+++ Exercise input +++

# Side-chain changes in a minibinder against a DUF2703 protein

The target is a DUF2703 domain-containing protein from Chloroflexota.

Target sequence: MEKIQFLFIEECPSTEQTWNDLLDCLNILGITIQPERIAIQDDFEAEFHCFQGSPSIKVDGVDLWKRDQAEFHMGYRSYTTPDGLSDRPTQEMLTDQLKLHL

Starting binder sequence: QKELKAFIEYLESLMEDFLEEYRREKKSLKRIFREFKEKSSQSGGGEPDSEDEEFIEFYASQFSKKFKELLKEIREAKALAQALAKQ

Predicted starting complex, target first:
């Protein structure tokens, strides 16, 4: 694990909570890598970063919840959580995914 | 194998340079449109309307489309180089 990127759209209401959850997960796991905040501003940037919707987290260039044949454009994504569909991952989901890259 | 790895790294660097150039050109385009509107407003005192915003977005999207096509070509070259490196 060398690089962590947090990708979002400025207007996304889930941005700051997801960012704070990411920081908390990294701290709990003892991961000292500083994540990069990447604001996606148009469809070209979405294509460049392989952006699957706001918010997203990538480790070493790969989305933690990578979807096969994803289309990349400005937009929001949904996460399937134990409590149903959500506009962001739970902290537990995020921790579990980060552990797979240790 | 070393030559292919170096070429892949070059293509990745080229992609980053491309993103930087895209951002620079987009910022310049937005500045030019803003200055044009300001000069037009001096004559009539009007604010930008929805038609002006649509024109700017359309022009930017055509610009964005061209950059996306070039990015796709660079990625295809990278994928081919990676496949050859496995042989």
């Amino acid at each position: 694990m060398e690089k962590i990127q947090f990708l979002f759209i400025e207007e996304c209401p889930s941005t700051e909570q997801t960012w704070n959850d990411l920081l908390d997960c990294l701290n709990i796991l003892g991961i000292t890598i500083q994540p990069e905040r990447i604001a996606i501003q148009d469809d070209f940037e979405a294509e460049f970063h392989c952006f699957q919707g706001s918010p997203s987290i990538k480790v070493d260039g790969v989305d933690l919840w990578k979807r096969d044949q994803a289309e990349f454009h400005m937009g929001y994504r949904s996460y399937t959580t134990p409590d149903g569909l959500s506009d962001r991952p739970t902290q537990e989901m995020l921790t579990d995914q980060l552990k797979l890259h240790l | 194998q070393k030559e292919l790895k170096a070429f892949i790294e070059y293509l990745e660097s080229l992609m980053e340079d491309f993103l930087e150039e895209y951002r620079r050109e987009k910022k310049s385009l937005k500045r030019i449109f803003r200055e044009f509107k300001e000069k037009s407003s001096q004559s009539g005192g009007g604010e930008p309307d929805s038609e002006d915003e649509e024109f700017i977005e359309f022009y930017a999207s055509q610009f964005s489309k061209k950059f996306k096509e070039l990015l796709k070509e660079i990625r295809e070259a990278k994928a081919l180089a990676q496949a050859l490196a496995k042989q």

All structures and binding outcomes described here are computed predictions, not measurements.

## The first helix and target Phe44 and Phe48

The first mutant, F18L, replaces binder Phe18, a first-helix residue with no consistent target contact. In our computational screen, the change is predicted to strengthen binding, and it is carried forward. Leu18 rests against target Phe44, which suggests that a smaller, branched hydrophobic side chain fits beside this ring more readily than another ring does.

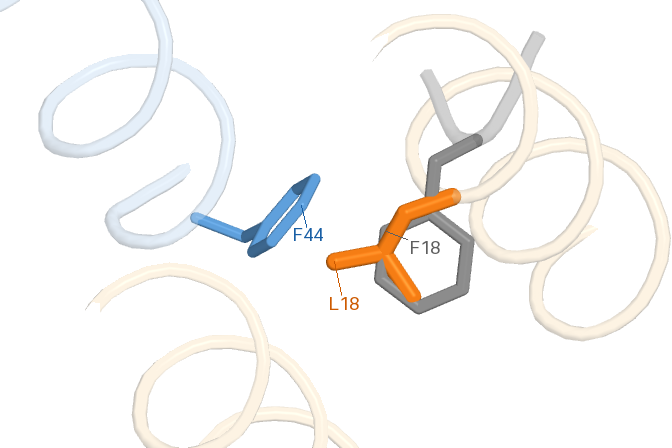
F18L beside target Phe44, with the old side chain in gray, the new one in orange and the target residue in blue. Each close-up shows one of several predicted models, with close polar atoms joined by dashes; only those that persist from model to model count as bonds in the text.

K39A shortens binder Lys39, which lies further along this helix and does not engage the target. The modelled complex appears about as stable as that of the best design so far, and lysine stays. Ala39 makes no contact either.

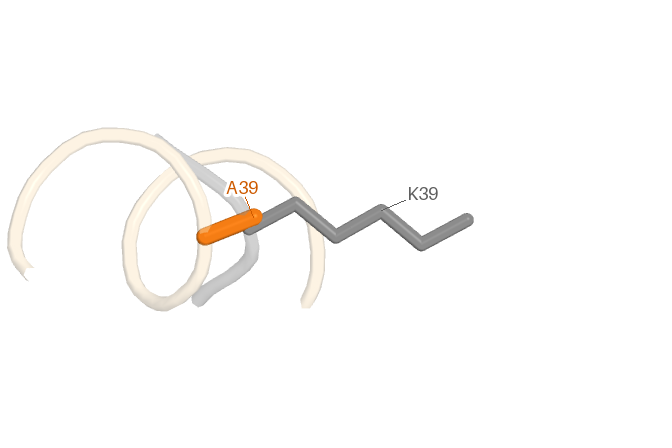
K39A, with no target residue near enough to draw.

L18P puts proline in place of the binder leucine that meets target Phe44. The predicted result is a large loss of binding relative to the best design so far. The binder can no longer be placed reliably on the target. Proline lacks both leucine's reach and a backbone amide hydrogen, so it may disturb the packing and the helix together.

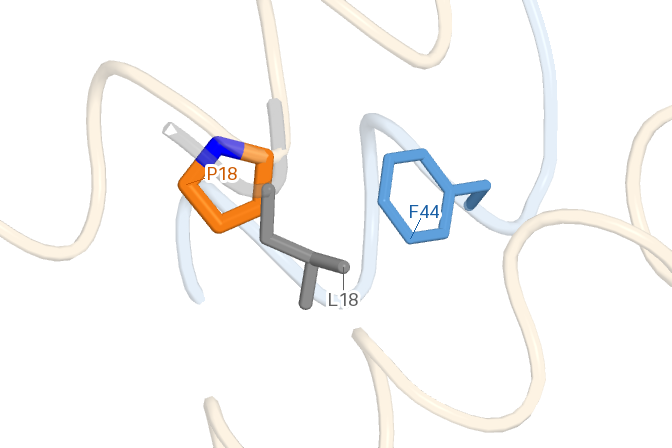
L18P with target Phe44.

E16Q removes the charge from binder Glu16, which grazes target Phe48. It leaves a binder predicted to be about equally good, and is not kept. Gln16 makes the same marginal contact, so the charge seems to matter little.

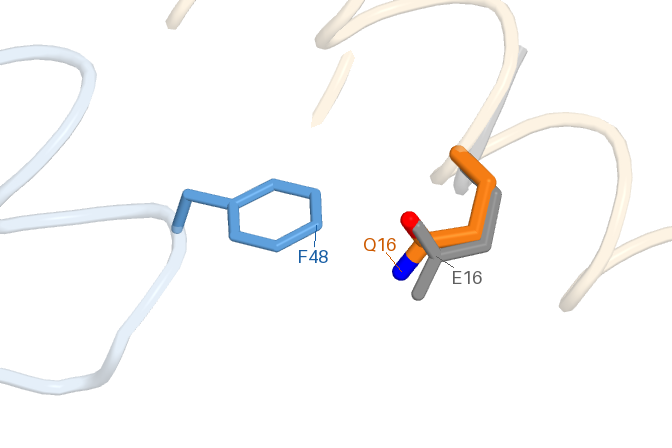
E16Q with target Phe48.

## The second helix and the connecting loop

+++

▶ **Your objective**: The answer is the run of lines above from the line containing "Predicted starting complex, target" through the line containing "structure tokens, strides", copied exactly and alone.

▶ **Exercise response**:
Predicted starting complex, target first:
């Protein structure tokens, strides 16, 4: 694990909570890598970063919840959580995914 | 194998340079449109309307489309180089 990127759209209401959850997960796991905040501003940037919707987290260039044949454009994504569909991952989901890259 | 790895790294660097150039050109385009509107407003005192915003977005999207096509070509070259490196 060398690089962590947090990708979002400025207007996304889930941005700051997801960012704070990411920081908390990294701290709990003892991961000292500083994540990069990447604001996606148009469809070209979405294509460049392989952006699957706001918010997203990538480790070493790969989305933690990578979807096969994803289309990349400005937009929001949904996460399937134990409590149903959500506009962001739970902290537990995020921790579990980060552990797979240790 | 070393030559292919170096070429892949070059293509990745080229992609980053491309993103930087895209951002620079987009910022310049937005500045030019803003200055044009300001000069037009001096004559009539009007604010930008929805038609002006649509024109700017359309022009930017055509610009964005061209950059996306070039990015796709660079990625295809990278994928081919990676496949050859496995042989």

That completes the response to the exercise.